Your task is to copy the stretch of lines in the records below that begins with the line containing "## Design 5" and ends with the line containing "Q: What comes of D33→H + G35→S, both in CDR1?", exactly as written, with nothing added.

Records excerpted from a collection
━━━━━━━━━━━━━━━━━━━━

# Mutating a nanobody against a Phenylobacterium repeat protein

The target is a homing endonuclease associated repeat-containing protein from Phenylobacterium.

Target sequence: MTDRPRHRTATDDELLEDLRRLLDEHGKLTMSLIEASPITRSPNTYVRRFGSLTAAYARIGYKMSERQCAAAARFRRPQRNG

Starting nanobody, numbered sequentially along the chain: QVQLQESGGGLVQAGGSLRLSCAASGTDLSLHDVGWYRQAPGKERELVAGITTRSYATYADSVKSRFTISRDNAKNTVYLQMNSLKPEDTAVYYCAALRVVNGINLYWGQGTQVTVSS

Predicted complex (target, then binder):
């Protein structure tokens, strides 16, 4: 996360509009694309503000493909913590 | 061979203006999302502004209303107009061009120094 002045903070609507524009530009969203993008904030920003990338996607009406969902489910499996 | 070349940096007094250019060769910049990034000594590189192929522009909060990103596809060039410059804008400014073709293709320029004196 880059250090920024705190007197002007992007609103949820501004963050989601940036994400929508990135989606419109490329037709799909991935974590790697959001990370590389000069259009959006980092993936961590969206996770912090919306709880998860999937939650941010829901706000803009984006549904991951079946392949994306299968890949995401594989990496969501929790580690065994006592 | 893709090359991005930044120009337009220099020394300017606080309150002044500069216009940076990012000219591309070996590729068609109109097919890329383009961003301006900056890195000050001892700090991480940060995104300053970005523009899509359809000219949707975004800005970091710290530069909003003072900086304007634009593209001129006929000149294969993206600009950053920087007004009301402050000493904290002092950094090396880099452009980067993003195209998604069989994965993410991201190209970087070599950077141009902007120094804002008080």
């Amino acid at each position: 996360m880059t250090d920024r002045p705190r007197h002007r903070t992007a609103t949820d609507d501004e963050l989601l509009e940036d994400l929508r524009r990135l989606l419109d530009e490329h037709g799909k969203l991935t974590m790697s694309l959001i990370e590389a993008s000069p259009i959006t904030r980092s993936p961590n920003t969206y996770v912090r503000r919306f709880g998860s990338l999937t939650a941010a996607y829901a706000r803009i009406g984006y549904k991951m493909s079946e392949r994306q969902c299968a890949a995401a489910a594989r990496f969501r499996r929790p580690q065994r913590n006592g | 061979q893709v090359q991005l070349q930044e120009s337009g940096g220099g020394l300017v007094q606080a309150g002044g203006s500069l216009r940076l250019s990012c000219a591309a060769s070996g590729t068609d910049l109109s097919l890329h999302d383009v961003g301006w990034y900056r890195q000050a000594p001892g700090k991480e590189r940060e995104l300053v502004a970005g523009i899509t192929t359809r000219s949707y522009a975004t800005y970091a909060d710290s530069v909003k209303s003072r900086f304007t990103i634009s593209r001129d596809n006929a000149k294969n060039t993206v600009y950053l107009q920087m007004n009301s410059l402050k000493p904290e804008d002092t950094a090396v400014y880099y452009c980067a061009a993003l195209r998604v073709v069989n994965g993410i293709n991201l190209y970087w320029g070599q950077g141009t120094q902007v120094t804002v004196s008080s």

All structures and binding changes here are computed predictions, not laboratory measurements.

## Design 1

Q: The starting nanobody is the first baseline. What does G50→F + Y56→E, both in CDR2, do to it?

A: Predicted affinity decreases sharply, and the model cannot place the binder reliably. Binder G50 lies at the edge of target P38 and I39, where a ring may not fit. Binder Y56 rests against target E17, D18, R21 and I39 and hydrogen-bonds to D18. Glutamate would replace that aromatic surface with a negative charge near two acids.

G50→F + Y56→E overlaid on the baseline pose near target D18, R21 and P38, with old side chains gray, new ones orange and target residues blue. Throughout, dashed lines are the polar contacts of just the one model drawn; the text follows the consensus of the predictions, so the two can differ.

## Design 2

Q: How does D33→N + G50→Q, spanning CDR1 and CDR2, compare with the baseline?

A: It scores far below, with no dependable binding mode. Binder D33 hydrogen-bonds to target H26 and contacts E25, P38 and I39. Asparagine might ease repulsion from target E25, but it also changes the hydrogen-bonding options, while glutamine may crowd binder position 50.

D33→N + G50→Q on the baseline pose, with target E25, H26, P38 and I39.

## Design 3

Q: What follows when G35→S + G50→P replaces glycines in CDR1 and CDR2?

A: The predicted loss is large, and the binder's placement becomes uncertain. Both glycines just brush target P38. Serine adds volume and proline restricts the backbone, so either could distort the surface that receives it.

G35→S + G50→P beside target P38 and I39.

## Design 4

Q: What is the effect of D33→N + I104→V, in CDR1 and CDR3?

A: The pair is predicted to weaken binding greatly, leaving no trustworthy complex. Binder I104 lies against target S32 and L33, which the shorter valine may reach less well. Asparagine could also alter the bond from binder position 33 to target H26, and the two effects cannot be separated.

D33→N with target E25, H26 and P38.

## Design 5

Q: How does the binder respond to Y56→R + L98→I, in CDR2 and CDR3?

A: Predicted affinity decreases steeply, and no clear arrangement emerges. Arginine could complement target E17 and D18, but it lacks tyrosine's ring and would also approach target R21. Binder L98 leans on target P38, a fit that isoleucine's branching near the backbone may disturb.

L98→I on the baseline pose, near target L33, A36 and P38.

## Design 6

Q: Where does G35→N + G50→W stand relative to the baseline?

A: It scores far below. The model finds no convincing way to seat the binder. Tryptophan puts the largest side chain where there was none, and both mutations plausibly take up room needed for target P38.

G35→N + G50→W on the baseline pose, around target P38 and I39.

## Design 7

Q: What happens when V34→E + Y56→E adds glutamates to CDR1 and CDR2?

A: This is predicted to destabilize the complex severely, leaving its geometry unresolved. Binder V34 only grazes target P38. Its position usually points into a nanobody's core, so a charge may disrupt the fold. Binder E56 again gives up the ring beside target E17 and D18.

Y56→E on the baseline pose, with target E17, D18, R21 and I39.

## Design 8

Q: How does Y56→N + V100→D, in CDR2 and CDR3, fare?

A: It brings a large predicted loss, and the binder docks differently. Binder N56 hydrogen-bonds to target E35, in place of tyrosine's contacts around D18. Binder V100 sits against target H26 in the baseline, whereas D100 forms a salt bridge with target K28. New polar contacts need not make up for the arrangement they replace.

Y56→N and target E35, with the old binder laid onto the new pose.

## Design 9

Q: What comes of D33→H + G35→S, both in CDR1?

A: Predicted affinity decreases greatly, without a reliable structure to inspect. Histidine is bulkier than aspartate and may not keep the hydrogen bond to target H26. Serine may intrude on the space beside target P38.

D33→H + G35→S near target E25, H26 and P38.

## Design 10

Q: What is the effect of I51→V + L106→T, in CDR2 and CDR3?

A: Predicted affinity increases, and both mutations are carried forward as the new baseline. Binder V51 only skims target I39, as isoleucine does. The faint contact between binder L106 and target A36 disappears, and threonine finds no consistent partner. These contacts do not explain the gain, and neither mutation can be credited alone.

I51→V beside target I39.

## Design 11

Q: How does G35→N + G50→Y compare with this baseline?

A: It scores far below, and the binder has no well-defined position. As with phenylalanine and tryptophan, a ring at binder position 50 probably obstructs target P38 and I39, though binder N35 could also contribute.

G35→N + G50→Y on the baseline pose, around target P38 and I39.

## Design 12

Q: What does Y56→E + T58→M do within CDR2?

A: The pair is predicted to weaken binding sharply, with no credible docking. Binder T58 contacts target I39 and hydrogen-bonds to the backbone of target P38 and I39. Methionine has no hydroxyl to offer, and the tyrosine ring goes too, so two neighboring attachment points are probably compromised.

━━━━━━━━━━━━━━━━━━━━

● Result:
## Design 5

Q: How does the binder respond to Y56→R + L98→I, in CDR2 and CDR3?

A: Predicted affinity decreases steeply, and no clear arrangement emerges. Arginine could complement target E17 and D18, but it lacks tyrosine's ring and would also approach target R21. Binder L98 leans on target P38, a fit that isoleucine's branching near the backbone may disturb.

L98→I on the baseline pose, near target L33, A36 and P38.

## Design 6

Q: Where does G35→N + G50→W stand relative to the baseline?

A: It scores far below. The model finds no convincing way to seat the binder. Tryptophan puts the largest side chain where there was none, and both mutations plausibly take up room needed for target P38.

G35→N + G50→W on the baseline pose, around target P38 and I39.

## Design 7

Q: What happens when V34→E + Y56→E adds glutamates to CDR1 and CDR2?

A: This is predicted to destabilize the complex severely, leaving its geometry unresolved. Binder V34 only grazes target P38. Its position usually points into a nanobody's core, so a charge may disrupt the fold. Binder E56 again gives up the ring beside target E17 and D18.

Y56→E on the baseline pose, with target E17, D18, R21 and I39.

## Design 8

Q: How does Y56→N + V100→D, in CDR2 and CDR3, fare?

A: It brings a large predicted loss, and the binder docks differently. Binder N56 hydrogen-bonds to target E35, in place of tyrosine's contacts around D18. Binder V100 sits against target H26 in the baseline, whereas D100 forms a salt bridge with target K28. New polar contacts need not make up for the arrangement they replace.

Y56→N and target E35, with the old binder laid onto the new pose.

## Design 9

Q: What comes of D33→H + G35→S, both in CDR1?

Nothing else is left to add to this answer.